Цель близка, теперь еще надо как-то ухватить кошку, которая вовсе не собирается так просто сдаваться: и без того страшно, а тут еще и протянутая рука (другой П. крепко сжимает опасно кренящийся под его тяжестью ствол). Кошка пятится, вся выгибаясь дугой, но и П. не отступает, тянет к ней руку и все повторяет ласково: «Мура, Мура…».

(Крупный план: протянутая рука, зеленые глаза кошки)

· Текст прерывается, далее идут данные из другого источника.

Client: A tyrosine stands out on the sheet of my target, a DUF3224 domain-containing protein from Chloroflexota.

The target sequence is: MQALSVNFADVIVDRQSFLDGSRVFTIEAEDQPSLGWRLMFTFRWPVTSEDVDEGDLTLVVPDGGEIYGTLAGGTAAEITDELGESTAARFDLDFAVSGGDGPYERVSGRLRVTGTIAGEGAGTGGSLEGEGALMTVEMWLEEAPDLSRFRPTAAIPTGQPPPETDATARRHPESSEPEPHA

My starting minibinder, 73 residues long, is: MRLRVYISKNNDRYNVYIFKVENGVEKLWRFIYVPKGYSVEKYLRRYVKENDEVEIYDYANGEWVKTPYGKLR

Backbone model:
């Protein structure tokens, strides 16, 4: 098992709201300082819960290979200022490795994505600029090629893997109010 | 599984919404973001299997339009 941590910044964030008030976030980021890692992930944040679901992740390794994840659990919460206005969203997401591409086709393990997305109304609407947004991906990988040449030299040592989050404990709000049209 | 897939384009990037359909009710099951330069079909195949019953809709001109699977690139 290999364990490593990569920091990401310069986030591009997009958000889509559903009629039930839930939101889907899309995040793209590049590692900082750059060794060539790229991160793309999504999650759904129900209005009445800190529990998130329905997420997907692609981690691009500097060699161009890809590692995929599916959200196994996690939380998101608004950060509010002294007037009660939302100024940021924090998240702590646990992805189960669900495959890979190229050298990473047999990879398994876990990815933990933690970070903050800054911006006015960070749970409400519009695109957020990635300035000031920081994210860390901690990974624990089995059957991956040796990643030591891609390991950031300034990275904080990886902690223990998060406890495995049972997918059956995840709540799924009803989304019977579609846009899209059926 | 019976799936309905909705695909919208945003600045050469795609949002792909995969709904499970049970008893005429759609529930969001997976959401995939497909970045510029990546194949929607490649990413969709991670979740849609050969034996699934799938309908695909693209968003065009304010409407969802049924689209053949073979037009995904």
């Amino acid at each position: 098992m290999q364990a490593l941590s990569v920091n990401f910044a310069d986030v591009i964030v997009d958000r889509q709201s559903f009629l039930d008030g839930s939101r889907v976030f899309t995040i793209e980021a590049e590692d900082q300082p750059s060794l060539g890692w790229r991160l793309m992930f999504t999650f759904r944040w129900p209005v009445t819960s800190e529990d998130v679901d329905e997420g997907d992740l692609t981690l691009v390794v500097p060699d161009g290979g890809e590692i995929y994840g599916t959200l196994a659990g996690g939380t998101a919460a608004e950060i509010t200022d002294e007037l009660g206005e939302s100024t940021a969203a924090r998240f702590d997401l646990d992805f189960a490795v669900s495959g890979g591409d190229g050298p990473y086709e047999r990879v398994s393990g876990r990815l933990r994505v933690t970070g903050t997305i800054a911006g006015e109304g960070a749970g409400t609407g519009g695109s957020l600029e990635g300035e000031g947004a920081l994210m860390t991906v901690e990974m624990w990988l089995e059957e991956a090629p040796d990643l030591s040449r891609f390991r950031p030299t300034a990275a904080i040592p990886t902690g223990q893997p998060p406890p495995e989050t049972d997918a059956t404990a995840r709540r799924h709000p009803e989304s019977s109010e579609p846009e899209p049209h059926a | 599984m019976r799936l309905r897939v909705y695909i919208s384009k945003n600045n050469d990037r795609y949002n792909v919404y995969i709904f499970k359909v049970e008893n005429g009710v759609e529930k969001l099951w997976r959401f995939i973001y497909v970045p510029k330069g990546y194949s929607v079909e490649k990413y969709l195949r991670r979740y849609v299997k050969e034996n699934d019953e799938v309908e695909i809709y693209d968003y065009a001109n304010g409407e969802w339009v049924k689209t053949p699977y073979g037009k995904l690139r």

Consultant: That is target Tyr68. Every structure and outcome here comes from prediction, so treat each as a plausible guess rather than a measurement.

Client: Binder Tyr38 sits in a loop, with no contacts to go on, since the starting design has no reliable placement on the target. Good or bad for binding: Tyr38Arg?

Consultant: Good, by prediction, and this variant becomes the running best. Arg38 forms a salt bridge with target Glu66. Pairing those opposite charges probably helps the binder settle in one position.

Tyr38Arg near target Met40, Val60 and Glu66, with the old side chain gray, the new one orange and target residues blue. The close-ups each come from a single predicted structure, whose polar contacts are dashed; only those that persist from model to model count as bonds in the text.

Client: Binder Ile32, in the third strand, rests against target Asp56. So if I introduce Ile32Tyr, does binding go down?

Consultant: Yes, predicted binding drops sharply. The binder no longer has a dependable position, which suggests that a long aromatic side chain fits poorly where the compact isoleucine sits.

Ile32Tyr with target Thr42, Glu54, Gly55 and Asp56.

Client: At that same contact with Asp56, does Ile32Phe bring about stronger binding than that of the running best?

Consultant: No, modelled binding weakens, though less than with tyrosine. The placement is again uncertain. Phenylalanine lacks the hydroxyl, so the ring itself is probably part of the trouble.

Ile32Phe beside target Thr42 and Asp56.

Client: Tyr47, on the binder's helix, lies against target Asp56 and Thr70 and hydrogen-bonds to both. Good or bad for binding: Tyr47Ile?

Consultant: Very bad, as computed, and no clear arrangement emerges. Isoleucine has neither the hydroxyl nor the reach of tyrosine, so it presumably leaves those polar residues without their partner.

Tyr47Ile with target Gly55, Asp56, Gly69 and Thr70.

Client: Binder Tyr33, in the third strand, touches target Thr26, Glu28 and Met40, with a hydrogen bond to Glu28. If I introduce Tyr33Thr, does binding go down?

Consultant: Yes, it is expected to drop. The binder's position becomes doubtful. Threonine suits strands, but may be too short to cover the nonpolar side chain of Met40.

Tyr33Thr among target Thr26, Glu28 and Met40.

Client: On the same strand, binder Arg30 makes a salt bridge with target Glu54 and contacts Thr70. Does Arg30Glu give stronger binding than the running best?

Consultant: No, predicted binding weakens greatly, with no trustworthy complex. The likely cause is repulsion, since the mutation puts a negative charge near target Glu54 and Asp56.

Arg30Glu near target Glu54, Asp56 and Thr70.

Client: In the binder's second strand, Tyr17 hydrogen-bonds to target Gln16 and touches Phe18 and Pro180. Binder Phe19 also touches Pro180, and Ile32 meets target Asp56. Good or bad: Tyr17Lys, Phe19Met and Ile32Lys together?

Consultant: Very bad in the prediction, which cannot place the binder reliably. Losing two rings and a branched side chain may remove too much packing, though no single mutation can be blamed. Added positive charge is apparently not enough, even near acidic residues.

В конце концов Мура смиряется, и П. грубо схватывает ее за шкирку, прижимает к телу. А дальше – спуск, опасливый, долгий, который всегда, как известно, трудней, чем подъем. П. медленно, с трудом нащупывая ногами то одну, ту другую ветку, запутываясь в них и в собственных ногах, опасно оступаясь и чудом удерживаясь (шумные охи внизу), спускается. Острые коготки вцепившейся в него кошки болезненно царапают кожу.

Получается, однако, быстрей, чем подъем. Когда до земли остается метра полтора, он отрывает от себя кошку и дает ей спрыгнуть. Та уверенно приземляется на все четыре лапы и тут же ушмыгивает в кусты, во тьму, даже не мяукнув напоследок.

(Крупный план: задранный хвост кошки)

– Ну ты и… – произносит неопределенно Маша.

– Молодец! – Игнатьич нервно закуривает, а Ирина Сергеевна, бессильно опускаясь на брезентовый стульчик, благодарно смотрит на П. В глазах у нее поблескивают слезы.

(Крупный план: слезы на глазах Ирины Сергеевны)

И напоследок совсем уже мажорный финал.

– Ура! – ликуют и прыгают дети. – Папа спас Муру! Папа спас Муру!

(Крупным планом радостные глаза детей)

 

Матч в Ануччо

– Ну и кто победит? – слышит он неожиданно совсем близко.

Это сосед, только что вошел в подъезд. Обычно они лишь молча кивают друг другу, ничего больше, а тут…

Семен пожимает плечами: кто ж его знает? Команда сильная, играют к тому же на своем поле.

Откуда-то он тоже знает про поле и про то, что сильная, – то ли по радио слышал, то ли еще где-то, хотя к футболу абсолютно равнодушен. Когда вдруг заходит речь, сразу лезет в голову старая шутка: двадцать два дурака гоняют один мяч.

Впрочем, не ответь он соседу, возникла бы неловкость. Сосед смурной, при встрече смотрит исподлобья, словно обиженный. Жена говорила, что видела его якобы в милицейской форме. Жены, однако, уже нет целую неделю: уехала к родителям вместе с сыном.

Уехала… Даже внутри себя не может он произнести рокового слова – «бросила». Его бросили.

Можно бросить окурок, но человека?

Да, жена собрала вещи и ушла. Сына забрала.

Все это чрезвычайно печально, пусть даже он не первый и не последний.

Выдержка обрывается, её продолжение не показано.